(Saved data entries)
··········
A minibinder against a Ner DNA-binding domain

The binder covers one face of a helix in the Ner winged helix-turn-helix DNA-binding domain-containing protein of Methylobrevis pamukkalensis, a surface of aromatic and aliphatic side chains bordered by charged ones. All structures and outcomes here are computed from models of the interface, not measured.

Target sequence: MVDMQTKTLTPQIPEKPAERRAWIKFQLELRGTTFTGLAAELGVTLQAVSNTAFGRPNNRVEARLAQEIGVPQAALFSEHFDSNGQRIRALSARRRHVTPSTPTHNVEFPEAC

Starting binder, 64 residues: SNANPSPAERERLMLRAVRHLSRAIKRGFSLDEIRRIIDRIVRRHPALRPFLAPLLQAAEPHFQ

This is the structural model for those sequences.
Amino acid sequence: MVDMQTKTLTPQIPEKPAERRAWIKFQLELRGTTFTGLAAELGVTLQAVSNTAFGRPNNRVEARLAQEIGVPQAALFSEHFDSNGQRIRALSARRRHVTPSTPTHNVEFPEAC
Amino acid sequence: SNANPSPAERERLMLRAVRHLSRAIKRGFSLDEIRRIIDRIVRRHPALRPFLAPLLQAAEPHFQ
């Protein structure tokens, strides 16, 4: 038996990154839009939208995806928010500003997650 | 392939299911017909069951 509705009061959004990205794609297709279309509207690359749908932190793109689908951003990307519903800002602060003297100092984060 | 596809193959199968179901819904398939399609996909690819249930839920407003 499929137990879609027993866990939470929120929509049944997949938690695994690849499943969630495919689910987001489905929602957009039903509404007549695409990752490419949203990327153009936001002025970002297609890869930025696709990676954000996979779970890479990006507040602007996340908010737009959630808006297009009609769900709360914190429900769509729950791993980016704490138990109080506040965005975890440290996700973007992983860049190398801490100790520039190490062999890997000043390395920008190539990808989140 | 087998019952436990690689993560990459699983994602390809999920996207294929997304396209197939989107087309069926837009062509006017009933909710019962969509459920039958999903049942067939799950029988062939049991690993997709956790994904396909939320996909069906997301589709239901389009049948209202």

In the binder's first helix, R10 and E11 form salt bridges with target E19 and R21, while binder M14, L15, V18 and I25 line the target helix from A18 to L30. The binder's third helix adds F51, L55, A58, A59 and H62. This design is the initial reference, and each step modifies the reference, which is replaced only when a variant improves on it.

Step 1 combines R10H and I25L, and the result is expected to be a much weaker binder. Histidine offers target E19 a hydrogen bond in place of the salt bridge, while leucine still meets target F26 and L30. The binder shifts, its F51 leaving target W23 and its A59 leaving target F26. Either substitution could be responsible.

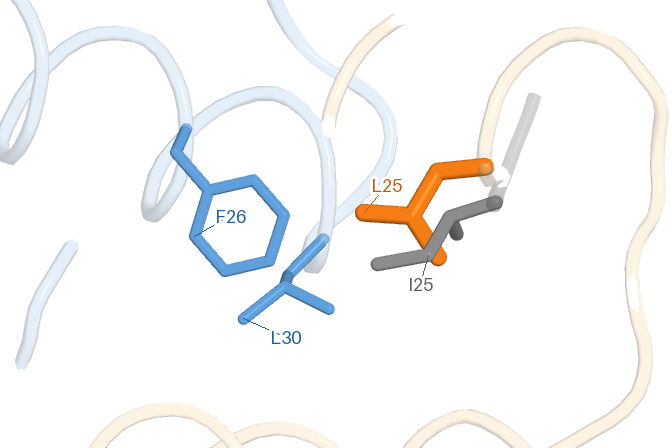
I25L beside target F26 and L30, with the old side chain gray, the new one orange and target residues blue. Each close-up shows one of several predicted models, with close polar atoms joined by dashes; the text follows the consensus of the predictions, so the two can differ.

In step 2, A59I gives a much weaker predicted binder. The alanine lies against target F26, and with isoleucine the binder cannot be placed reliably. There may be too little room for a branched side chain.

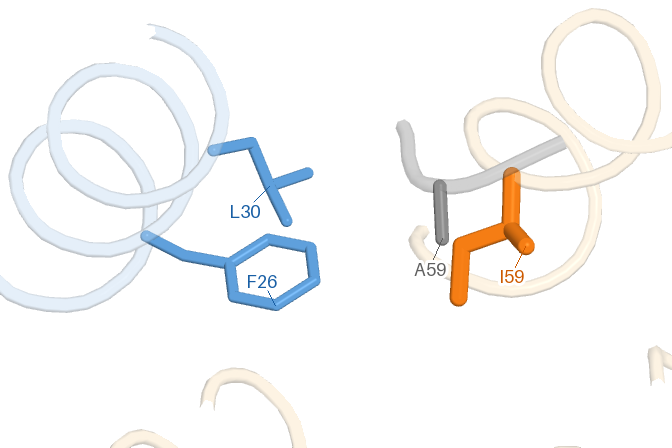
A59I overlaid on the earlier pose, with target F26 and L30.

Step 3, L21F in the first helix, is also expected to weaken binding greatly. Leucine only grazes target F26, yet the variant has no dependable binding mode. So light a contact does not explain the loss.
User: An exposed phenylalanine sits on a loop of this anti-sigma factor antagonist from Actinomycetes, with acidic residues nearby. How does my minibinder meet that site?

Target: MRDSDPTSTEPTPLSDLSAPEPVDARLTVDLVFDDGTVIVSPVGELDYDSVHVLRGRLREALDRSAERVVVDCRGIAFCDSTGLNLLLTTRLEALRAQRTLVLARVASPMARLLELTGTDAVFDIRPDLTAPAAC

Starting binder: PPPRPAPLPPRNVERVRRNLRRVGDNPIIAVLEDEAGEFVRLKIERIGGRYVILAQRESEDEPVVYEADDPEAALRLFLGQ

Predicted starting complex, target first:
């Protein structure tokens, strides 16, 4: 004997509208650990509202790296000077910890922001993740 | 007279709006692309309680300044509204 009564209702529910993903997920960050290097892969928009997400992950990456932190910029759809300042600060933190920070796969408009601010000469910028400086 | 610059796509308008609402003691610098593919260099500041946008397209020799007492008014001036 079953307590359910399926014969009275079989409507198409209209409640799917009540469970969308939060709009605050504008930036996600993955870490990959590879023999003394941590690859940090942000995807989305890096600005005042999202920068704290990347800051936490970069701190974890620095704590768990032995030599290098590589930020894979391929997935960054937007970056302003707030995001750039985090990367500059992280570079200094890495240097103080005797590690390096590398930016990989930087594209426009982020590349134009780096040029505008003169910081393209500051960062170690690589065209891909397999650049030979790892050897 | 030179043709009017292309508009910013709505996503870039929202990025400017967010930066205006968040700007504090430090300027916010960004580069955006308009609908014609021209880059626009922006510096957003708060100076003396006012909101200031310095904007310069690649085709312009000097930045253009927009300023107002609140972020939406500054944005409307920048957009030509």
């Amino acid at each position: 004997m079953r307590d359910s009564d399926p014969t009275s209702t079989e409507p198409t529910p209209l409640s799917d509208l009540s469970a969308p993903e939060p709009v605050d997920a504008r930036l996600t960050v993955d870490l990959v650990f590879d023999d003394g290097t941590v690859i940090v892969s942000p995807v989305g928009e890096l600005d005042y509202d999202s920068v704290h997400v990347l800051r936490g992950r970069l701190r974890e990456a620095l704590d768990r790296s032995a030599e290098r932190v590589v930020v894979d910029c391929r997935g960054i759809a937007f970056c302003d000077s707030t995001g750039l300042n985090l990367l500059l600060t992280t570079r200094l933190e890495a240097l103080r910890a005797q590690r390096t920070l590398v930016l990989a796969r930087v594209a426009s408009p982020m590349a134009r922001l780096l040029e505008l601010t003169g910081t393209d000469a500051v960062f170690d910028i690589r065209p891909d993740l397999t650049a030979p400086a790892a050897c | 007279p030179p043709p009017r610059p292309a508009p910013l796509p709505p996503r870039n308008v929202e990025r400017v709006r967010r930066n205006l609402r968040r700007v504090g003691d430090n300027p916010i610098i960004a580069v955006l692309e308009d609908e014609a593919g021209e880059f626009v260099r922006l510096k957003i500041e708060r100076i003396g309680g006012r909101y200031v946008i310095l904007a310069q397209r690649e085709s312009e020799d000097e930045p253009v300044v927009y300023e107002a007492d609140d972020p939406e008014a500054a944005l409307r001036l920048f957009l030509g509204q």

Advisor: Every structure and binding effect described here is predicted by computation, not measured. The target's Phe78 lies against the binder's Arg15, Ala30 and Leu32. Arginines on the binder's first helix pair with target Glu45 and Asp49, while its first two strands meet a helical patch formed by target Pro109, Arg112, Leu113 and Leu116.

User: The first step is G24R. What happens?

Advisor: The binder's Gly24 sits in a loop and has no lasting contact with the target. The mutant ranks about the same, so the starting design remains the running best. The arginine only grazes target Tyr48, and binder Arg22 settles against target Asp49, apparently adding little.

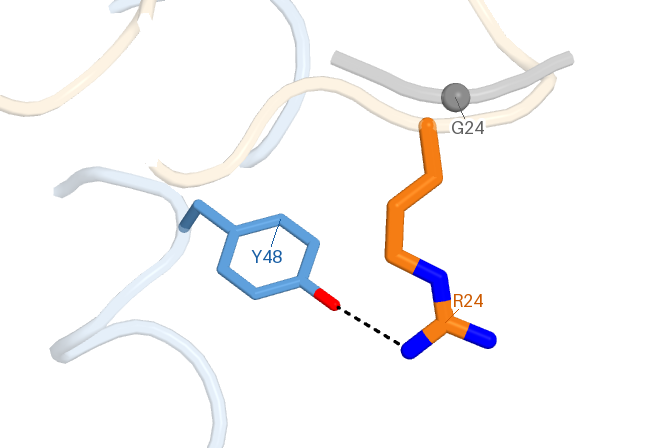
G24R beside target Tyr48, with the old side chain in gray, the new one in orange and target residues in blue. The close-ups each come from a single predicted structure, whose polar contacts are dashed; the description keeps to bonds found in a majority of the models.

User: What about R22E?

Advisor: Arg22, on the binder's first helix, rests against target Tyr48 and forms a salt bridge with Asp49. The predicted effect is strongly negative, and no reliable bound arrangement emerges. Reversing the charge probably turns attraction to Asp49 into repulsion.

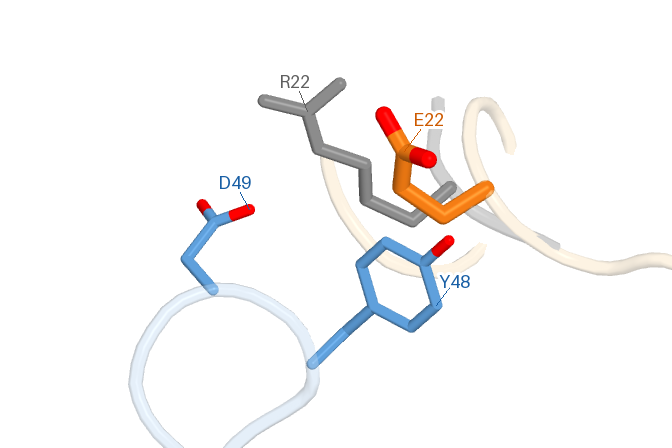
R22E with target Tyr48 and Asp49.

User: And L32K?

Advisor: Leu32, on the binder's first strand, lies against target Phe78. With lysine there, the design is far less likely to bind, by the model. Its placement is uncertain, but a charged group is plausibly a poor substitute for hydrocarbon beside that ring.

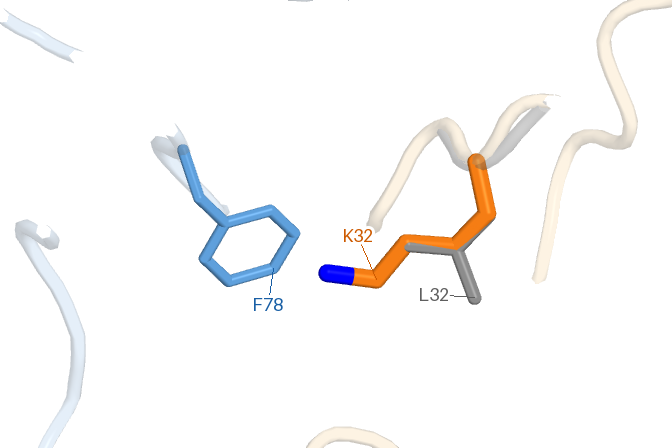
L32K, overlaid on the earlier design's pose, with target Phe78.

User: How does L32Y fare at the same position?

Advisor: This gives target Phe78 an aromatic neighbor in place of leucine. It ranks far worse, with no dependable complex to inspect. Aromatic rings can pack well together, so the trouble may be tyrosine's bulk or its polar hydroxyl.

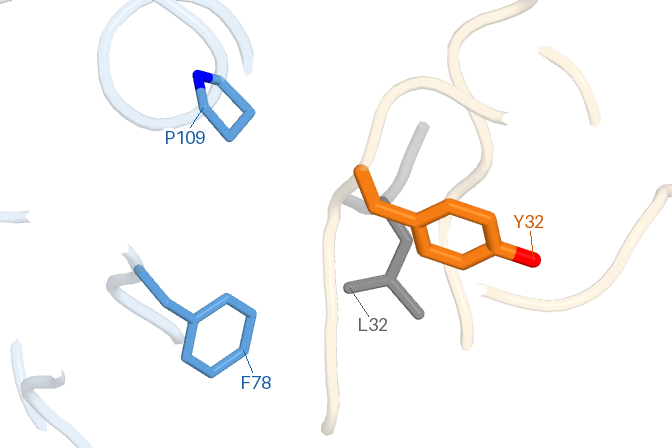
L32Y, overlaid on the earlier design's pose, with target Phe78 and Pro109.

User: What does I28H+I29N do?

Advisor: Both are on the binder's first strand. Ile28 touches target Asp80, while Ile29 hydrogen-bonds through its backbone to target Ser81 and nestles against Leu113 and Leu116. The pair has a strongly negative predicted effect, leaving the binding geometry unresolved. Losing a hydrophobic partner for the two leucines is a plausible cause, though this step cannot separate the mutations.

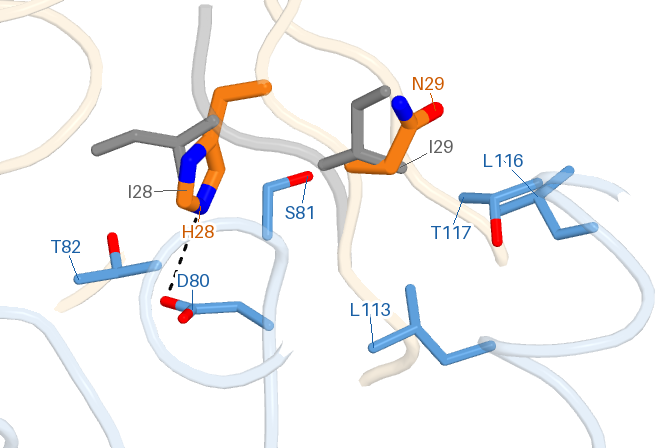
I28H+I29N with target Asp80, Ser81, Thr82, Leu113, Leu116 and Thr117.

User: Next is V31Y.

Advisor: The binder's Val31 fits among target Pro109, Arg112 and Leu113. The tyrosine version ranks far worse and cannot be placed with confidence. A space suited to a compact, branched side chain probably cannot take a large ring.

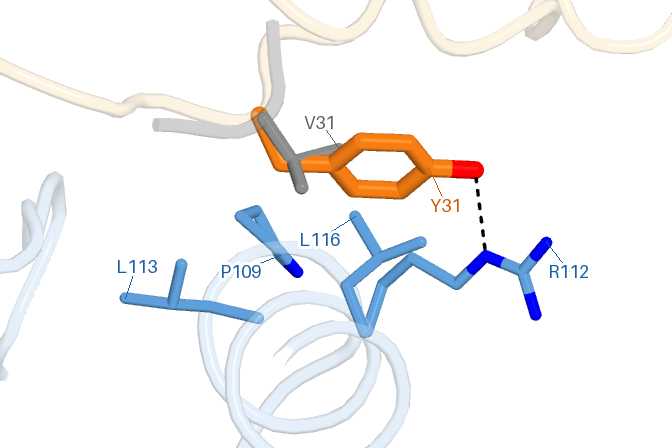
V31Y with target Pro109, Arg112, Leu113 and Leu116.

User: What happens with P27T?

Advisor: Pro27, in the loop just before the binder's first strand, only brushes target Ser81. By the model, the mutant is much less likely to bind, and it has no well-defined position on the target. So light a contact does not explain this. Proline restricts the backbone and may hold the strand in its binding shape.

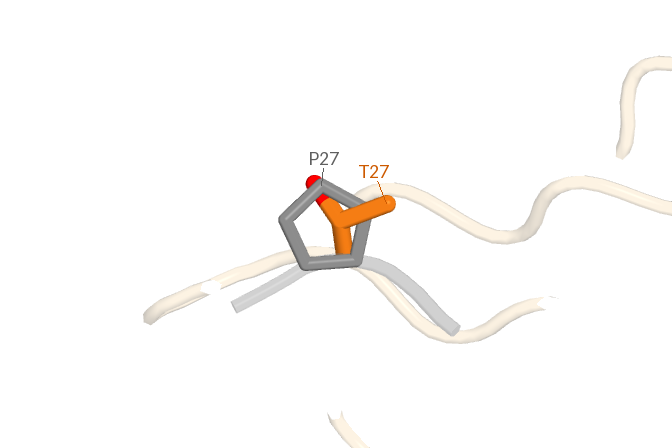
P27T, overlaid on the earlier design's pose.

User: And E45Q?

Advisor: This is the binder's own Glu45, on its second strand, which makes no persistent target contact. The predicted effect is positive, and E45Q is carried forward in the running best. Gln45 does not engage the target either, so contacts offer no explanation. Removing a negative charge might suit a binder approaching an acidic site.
··········
REQUIREMENT :: Out of the records above, return only the lines from the one with "Advisor: Pro27, in" through the one with "User: And E45Q?", exactly, and none of the pictures.

RESULT BELOW ::
Advisor: Pro27, in the loop just before the binder's first strand, only brushes target Ser81. By the model, the mutant is much less likely to bind, and it has no well-defined position on the target. So light a contact does not explain this. Proline restricts the backbone and may hold the strand in its binding shape.

P27T, overlaid on the earlier design's pose.

User: And E45Q?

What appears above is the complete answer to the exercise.